» **SUPPLIED DATA**:
---
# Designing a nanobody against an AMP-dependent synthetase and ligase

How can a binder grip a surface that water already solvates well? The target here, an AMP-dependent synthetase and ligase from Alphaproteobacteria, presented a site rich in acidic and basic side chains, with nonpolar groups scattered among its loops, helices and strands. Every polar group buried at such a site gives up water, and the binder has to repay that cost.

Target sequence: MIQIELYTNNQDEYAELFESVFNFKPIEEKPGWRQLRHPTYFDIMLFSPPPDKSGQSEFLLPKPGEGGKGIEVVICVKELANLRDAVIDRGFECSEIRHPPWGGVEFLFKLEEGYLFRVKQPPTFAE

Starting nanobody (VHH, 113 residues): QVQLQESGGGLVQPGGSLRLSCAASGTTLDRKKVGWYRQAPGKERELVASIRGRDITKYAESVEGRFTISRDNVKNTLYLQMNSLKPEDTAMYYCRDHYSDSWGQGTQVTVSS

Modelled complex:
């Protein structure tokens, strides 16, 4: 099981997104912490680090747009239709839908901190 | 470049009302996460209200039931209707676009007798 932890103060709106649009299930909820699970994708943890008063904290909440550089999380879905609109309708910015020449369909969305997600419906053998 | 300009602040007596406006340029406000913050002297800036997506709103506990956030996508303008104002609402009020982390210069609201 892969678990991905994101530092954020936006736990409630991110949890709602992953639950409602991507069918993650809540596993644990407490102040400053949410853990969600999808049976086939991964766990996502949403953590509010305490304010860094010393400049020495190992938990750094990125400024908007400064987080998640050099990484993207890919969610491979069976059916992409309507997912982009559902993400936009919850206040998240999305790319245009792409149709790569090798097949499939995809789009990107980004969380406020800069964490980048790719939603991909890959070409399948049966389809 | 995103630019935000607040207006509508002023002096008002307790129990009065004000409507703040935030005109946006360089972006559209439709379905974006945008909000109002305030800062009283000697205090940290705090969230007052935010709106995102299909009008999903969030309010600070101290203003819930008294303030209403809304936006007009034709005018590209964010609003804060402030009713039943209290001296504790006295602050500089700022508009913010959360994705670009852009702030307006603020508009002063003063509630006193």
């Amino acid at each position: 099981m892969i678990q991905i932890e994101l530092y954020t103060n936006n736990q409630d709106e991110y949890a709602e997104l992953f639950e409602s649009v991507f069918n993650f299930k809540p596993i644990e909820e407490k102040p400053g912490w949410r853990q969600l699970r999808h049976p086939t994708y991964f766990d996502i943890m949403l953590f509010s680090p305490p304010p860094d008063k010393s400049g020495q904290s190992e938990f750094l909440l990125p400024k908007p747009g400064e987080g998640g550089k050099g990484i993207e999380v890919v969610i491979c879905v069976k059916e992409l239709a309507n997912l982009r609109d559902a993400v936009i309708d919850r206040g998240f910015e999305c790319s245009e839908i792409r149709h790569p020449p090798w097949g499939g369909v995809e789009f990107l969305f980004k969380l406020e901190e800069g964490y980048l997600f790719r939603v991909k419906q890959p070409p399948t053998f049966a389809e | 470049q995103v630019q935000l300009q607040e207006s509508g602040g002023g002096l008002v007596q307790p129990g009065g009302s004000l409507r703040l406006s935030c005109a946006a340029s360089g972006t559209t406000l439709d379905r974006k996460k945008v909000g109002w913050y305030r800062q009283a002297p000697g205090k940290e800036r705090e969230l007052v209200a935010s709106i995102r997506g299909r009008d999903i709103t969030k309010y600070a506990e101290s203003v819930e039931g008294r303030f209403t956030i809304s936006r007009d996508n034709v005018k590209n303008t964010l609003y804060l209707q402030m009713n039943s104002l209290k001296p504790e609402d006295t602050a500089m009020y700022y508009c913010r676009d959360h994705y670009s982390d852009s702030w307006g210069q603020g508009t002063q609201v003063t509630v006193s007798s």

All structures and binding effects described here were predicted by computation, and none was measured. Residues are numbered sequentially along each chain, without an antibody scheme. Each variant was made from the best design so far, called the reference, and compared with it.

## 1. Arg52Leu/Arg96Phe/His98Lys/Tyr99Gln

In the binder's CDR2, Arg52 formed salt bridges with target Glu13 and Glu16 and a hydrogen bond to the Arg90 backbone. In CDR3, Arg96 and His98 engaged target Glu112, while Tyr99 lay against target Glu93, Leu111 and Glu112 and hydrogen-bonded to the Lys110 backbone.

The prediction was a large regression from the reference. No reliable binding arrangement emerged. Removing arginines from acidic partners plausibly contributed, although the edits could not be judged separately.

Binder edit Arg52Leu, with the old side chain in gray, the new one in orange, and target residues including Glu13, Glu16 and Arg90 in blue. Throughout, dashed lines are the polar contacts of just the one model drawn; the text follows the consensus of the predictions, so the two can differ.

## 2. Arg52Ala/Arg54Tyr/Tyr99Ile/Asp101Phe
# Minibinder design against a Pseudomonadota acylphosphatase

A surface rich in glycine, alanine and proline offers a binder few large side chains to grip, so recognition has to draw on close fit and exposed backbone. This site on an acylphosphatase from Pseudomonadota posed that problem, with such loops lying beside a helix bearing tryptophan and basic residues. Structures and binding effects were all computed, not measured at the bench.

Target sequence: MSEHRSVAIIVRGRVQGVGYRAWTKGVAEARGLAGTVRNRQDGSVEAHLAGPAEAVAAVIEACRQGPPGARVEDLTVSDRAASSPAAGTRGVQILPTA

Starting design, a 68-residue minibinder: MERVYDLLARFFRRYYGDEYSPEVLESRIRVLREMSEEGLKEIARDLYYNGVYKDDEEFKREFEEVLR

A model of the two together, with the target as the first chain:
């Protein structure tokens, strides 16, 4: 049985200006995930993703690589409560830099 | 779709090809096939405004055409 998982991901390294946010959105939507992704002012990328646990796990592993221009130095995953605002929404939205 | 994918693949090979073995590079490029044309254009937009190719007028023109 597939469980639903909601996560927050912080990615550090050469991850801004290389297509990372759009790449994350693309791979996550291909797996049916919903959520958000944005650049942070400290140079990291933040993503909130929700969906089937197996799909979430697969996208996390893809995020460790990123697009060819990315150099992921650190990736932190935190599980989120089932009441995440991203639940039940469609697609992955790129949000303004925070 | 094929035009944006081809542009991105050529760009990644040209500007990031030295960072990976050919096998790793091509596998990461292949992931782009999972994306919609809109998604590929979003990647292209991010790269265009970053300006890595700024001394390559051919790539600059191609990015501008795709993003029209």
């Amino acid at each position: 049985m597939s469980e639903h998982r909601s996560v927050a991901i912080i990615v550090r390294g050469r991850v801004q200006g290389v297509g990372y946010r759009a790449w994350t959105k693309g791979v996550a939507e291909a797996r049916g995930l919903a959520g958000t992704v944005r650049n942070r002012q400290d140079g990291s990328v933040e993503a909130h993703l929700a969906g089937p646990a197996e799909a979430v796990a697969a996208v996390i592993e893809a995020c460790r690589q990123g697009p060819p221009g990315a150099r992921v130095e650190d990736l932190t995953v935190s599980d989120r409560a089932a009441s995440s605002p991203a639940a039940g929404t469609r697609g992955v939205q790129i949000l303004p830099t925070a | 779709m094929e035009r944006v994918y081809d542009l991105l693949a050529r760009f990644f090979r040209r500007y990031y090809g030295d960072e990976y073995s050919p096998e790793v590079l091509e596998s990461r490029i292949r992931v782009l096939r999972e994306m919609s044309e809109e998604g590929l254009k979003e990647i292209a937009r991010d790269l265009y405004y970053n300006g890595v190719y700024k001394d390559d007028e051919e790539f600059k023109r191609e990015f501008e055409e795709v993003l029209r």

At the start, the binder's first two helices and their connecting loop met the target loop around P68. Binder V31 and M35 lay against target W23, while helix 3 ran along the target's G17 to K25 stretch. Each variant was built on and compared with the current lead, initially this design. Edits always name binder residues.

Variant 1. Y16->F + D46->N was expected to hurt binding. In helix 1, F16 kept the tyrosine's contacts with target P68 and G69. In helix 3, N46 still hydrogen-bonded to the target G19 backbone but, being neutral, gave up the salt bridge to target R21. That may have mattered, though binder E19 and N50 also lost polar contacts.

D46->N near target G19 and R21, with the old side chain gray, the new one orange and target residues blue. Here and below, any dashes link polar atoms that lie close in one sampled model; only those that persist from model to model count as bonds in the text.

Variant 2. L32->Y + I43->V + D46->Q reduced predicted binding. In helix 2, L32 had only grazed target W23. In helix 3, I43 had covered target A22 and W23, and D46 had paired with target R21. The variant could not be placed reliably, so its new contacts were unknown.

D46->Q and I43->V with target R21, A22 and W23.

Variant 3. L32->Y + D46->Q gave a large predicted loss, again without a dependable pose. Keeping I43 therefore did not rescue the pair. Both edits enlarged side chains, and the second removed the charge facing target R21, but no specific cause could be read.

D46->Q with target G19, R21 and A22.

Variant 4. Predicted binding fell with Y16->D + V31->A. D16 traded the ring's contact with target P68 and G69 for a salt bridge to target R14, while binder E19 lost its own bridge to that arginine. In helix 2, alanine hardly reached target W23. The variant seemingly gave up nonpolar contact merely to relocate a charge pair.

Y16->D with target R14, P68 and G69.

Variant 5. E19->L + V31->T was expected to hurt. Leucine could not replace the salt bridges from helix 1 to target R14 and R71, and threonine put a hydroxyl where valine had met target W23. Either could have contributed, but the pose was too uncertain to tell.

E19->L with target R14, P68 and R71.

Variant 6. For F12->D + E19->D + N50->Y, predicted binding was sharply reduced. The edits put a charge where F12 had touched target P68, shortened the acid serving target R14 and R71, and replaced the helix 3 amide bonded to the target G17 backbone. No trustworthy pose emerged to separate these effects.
---
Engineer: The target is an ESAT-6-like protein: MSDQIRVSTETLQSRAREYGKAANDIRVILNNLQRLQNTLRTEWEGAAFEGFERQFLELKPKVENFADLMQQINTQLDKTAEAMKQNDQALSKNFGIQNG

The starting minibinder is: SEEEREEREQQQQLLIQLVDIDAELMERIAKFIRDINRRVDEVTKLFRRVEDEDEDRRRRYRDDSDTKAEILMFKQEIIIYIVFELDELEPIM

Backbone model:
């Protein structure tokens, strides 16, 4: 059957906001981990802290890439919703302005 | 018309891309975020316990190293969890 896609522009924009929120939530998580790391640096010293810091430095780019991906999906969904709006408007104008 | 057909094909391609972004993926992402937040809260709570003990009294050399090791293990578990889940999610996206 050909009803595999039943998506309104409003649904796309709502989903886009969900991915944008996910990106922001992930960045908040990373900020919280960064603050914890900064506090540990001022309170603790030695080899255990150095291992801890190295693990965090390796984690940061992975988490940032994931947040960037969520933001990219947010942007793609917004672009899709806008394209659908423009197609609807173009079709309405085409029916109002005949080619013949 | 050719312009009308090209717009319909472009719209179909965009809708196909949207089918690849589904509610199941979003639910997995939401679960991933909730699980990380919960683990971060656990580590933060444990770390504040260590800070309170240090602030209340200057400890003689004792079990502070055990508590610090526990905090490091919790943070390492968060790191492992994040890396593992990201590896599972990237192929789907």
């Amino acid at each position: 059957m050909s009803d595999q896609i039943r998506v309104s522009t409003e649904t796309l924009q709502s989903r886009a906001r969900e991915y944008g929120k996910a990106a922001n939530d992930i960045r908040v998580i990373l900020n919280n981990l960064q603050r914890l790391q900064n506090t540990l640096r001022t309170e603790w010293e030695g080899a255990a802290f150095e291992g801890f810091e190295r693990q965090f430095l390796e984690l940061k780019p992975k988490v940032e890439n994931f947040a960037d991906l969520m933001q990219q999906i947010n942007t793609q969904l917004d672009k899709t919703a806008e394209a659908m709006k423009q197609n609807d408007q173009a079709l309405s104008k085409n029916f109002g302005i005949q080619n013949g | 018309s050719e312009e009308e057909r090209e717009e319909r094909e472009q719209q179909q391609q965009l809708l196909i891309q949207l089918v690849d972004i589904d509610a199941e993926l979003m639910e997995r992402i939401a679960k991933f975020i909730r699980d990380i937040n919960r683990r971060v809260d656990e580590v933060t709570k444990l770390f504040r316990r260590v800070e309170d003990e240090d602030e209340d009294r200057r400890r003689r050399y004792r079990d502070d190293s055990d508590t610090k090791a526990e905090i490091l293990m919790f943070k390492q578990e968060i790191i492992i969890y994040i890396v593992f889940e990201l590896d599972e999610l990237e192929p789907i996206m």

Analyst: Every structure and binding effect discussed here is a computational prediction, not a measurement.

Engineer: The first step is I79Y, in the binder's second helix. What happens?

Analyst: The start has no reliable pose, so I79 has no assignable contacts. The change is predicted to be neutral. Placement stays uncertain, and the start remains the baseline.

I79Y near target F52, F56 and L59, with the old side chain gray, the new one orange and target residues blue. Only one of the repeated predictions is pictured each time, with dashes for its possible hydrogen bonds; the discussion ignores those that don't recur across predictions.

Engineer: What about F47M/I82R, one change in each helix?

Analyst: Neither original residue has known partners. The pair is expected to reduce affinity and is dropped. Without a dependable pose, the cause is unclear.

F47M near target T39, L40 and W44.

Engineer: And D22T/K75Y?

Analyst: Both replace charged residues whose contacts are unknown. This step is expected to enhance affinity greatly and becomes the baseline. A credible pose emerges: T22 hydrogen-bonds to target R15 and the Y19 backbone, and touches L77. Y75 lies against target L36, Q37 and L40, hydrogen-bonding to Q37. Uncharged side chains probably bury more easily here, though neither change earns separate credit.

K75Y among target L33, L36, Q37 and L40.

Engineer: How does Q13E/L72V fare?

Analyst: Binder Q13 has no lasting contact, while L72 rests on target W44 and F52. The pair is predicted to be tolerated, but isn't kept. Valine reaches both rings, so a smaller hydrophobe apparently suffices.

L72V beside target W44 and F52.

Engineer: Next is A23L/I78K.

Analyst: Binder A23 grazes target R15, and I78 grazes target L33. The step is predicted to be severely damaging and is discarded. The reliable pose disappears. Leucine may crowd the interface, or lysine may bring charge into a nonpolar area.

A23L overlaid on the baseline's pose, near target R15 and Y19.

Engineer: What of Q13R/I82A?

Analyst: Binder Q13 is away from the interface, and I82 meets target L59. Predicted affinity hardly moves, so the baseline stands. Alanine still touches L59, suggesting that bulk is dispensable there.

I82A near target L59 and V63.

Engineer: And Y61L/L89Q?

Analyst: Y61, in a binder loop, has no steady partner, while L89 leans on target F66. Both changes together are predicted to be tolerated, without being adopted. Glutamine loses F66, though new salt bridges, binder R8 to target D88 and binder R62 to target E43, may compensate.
---
» **ABOUT THIS EXERCISE**: A single number is the answer: the count of lines in the material above that contain "such".

» **RESPONSE TO THIS EXERCISE**: 2